[[ MATERIAL FOR THIS TASK open ]]
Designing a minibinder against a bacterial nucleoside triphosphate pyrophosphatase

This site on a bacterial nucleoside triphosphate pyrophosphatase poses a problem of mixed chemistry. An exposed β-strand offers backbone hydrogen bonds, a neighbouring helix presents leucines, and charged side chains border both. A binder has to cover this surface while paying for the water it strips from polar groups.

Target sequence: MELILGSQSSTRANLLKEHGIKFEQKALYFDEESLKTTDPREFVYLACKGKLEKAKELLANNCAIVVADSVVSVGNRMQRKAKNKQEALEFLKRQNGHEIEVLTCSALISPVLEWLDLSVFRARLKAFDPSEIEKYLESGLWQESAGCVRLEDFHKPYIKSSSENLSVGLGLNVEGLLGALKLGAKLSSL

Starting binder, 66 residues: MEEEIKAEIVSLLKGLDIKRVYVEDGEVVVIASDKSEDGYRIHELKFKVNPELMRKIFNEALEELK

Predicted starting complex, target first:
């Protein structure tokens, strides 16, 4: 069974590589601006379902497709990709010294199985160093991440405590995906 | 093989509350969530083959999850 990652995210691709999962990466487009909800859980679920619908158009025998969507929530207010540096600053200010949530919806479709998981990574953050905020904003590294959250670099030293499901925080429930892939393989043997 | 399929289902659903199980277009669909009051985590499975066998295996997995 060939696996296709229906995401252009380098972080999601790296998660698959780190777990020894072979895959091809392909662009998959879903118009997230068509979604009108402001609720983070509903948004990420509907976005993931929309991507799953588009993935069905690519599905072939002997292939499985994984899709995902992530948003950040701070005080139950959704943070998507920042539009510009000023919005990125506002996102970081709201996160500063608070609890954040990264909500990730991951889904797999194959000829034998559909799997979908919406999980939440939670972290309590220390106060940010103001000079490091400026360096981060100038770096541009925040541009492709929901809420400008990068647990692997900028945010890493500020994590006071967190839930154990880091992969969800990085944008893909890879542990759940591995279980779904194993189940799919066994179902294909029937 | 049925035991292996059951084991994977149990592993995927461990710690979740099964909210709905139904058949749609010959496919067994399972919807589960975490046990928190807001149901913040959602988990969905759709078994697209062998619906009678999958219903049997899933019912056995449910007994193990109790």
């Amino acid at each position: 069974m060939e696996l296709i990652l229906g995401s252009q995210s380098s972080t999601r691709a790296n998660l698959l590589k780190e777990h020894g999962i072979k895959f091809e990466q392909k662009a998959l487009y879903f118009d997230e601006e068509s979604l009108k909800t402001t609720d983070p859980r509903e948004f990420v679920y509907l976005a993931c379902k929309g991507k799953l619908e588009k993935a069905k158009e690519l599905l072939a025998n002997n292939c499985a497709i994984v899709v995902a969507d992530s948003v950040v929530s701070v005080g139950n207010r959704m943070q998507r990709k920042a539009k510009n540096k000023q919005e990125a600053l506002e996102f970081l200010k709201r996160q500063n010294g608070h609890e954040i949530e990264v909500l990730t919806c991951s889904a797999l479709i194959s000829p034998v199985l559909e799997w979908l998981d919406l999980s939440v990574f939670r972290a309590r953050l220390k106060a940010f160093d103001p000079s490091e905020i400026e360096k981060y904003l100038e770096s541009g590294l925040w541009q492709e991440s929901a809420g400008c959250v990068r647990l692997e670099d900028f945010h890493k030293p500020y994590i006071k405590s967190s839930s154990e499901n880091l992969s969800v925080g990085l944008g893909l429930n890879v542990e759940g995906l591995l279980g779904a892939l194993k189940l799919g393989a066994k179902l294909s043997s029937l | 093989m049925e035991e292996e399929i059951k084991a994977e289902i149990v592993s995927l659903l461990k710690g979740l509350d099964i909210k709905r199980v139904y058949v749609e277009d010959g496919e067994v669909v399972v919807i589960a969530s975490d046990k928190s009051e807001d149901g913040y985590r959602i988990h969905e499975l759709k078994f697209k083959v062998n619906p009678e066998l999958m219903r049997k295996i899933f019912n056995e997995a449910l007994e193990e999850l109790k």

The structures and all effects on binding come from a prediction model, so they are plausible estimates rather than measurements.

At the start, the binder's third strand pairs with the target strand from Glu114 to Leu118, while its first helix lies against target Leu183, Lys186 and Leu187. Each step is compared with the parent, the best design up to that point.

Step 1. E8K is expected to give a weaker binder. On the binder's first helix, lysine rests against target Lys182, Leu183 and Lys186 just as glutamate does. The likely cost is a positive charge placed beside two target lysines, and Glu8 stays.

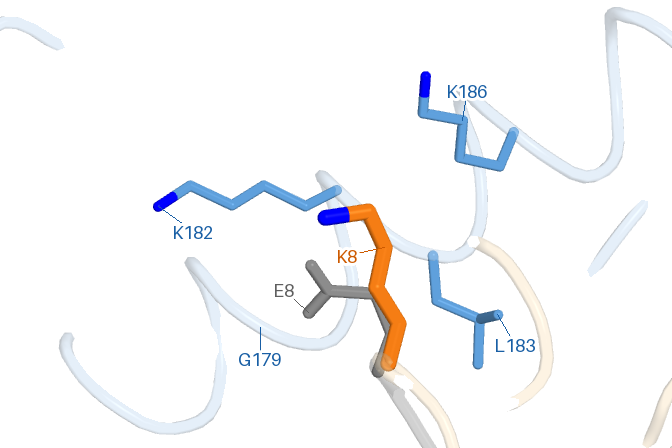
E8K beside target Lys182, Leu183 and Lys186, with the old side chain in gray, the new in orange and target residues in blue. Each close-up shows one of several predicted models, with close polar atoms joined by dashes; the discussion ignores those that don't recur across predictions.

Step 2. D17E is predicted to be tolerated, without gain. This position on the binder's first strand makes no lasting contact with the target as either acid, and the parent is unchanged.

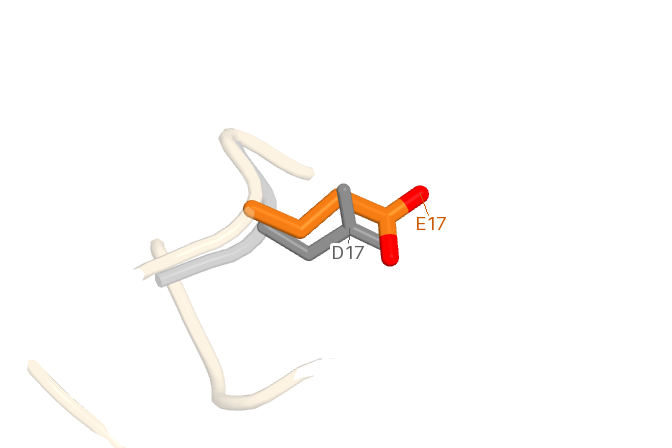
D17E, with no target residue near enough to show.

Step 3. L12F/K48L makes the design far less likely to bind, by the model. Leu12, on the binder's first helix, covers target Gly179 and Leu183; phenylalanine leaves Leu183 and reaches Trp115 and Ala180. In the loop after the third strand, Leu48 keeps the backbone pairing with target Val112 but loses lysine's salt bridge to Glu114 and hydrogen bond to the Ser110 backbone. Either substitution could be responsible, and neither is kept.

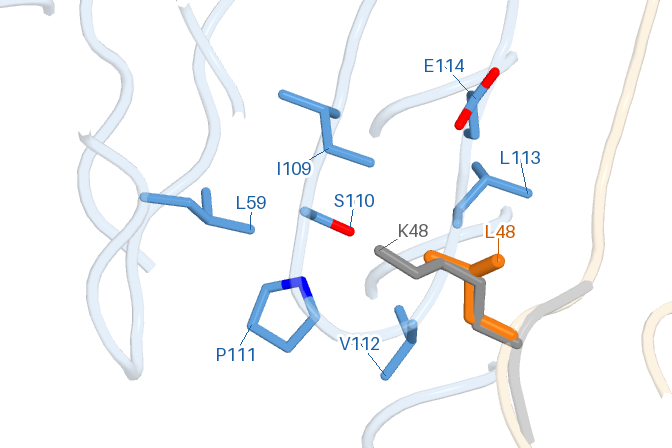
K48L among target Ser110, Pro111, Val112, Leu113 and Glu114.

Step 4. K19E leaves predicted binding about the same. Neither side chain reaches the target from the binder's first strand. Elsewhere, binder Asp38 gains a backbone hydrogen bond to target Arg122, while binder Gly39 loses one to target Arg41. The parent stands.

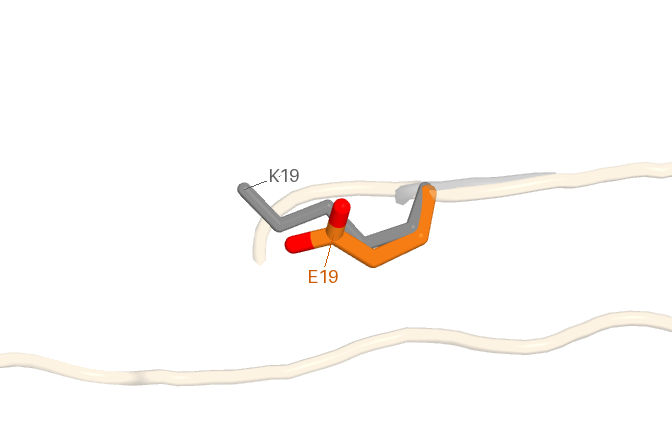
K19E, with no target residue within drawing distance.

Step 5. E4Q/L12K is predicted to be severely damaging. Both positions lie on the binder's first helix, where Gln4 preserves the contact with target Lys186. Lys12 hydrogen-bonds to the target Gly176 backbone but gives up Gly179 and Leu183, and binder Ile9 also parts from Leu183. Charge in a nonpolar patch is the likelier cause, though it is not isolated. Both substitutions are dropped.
[[ MATERIAL FOR THIS TASK closed ]]
[[ MATERIAL FOR THIS TASK open ]]
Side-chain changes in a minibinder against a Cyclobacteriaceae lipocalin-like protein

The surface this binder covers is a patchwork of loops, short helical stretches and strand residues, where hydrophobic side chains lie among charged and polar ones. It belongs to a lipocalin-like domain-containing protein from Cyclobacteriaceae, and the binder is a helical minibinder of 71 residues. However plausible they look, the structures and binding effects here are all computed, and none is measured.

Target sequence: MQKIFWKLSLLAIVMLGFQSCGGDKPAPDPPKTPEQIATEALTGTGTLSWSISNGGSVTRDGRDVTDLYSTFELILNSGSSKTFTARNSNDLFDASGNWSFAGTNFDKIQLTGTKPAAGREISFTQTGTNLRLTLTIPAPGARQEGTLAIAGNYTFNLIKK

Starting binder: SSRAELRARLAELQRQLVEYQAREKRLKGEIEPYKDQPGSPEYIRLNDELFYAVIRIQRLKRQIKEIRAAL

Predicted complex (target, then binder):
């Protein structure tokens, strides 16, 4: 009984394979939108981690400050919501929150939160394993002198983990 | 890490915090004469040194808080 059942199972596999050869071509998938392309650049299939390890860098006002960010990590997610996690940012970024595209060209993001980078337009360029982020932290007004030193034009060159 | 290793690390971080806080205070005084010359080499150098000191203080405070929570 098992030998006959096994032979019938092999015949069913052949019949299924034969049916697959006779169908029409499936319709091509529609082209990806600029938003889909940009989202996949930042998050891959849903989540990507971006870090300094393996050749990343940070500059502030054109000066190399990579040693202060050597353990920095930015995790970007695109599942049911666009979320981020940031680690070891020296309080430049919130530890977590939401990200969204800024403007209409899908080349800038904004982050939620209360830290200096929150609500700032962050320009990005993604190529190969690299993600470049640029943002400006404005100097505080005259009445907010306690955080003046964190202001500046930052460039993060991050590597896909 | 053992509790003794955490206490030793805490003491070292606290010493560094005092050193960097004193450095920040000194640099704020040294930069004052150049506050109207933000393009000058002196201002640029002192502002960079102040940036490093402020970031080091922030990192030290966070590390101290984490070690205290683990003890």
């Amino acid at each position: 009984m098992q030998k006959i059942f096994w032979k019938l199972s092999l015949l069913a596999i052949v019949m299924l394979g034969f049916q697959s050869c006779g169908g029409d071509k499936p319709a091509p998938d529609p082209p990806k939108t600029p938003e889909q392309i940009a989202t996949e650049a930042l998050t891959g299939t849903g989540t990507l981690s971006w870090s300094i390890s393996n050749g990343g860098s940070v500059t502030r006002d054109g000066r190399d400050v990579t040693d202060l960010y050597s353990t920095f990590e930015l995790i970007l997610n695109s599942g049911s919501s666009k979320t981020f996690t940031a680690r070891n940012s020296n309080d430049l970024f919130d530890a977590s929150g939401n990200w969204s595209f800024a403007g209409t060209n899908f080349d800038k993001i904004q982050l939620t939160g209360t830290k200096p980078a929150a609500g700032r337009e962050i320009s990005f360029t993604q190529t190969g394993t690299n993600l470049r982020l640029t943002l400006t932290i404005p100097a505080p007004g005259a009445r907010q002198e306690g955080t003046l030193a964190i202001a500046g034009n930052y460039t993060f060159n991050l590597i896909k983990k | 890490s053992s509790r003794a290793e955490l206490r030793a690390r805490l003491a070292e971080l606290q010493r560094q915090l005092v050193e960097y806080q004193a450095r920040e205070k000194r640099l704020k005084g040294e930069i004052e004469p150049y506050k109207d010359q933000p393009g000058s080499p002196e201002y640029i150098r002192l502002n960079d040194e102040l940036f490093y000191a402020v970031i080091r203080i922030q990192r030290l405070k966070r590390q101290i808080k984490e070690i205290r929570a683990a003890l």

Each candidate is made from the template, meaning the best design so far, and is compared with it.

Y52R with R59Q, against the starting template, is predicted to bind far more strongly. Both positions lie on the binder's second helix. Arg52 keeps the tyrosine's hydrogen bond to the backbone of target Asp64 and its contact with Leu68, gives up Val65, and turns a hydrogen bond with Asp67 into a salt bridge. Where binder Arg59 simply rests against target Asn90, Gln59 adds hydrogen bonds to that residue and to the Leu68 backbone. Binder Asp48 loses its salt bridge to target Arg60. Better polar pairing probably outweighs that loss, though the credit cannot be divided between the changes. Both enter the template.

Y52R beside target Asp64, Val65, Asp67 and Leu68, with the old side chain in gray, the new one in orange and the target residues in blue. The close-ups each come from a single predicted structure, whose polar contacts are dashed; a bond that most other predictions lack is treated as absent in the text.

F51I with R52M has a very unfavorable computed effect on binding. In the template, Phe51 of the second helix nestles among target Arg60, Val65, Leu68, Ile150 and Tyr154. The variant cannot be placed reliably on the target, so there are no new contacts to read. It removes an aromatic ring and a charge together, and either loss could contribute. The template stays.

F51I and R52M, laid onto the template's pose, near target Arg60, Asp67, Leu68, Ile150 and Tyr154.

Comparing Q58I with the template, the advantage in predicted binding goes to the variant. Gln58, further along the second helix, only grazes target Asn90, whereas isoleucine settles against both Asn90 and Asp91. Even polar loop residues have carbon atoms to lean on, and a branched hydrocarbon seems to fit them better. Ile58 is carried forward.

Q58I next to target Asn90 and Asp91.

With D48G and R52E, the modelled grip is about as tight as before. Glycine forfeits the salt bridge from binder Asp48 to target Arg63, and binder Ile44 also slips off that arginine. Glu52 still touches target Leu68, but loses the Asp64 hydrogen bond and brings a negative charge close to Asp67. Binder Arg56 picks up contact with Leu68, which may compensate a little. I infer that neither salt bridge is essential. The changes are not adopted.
[[ MATERIAL FOR THIS TASK closed ]]
[[ MATERIAL FOR THIS TASK open ]]
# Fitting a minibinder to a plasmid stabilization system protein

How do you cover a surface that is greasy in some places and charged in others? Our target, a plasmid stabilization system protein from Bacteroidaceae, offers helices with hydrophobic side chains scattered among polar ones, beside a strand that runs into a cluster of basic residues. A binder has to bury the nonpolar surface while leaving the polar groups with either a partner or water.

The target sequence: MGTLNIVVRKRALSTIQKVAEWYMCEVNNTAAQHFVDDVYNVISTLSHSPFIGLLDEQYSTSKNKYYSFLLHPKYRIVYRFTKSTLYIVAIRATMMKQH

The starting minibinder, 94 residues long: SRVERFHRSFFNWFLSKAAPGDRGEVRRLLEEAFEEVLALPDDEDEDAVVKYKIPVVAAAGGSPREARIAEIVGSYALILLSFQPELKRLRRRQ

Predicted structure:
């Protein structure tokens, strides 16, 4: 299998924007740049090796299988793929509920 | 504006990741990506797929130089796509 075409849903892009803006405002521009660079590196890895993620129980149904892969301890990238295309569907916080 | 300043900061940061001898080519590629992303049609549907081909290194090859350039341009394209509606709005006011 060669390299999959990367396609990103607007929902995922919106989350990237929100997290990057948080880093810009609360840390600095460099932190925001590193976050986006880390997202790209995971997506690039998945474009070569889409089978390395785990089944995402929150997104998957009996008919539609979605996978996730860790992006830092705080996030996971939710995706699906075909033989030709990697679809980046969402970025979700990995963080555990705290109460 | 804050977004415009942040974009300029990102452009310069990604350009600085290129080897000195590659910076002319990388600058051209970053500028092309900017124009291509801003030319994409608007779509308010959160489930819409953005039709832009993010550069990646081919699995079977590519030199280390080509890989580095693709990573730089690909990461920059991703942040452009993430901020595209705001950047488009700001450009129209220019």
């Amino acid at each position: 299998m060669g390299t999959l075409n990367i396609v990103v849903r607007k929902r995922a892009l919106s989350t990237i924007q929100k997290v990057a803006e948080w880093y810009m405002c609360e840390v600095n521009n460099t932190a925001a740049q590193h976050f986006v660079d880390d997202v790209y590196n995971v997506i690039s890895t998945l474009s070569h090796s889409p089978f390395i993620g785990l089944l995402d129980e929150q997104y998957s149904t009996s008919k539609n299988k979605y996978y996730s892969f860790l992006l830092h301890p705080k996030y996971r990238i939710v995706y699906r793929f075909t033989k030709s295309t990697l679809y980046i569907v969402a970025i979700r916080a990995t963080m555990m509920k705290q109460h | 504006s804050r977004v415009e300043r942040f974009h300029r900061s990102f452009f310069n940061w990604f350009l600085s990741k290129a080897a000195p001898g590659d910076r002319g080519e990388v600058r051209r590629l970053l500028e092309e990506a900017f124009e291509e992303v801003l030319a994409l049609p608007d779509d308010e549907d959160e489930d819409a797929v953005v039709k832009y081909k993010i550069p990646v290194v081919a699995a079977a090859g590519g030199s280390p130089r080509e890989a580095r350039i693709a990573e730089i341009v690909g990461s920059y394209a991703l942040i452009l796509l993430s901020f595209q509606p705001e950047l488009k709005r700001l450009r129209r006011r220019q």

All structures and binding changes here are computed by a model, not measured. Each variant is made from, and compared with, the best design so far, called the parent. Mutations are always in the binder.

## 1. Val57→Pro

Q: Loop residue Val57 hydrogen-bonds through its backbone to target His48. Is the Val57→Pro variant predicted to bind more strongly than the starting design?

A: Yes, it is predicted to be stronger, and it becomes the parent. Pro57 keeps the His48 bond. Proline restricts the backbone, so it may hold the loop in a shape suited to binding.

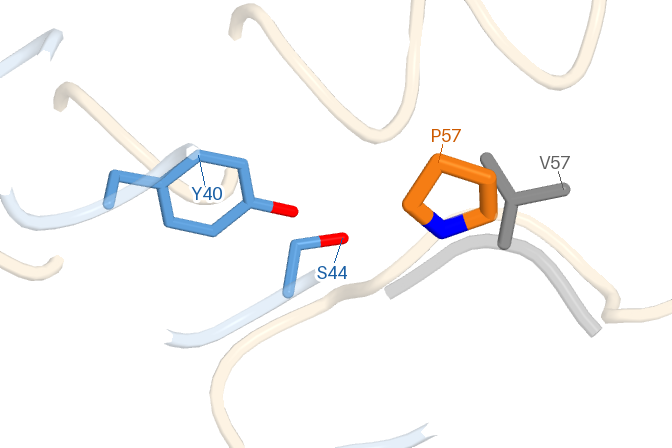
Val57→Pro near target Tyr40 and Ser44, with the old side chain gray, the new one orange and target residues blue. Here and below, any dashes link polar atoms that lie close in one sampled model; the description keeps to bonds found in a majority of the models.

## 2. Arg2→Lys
[[ MATERIAL FOR THIS TASK closed ]]
WHAT YOU SHOULD DO
Look above for the line containing "Q: Loop residue", then copy exactly from it through the line containing "## 2. Arg2→Lys", keeping both and leaving out pictures. Add nothing else.

RESPONSE FOR THIS EXERCISE
Q: Loop residue Val57 hydrogen-bonds through its backbone to target His48. Is the Val57→Pro variant predicted to bind more strongly than the starting design?

A: Yes, it is predicted to be stronger, and it becomes the parent. Pro57 keeps the His48 bond. Proline restricts the backbone, so it may hold the loop in a shape suited to binding.

Val57→Pro near target Tyr40 and Ser44, with the old side chain gray, the new one orange and target residues blue. Here and below, any dashes link polar atoms that lie close in one sampled model; the description keeps to bonds found in a majority of the models.

## 2. Arg2→Lys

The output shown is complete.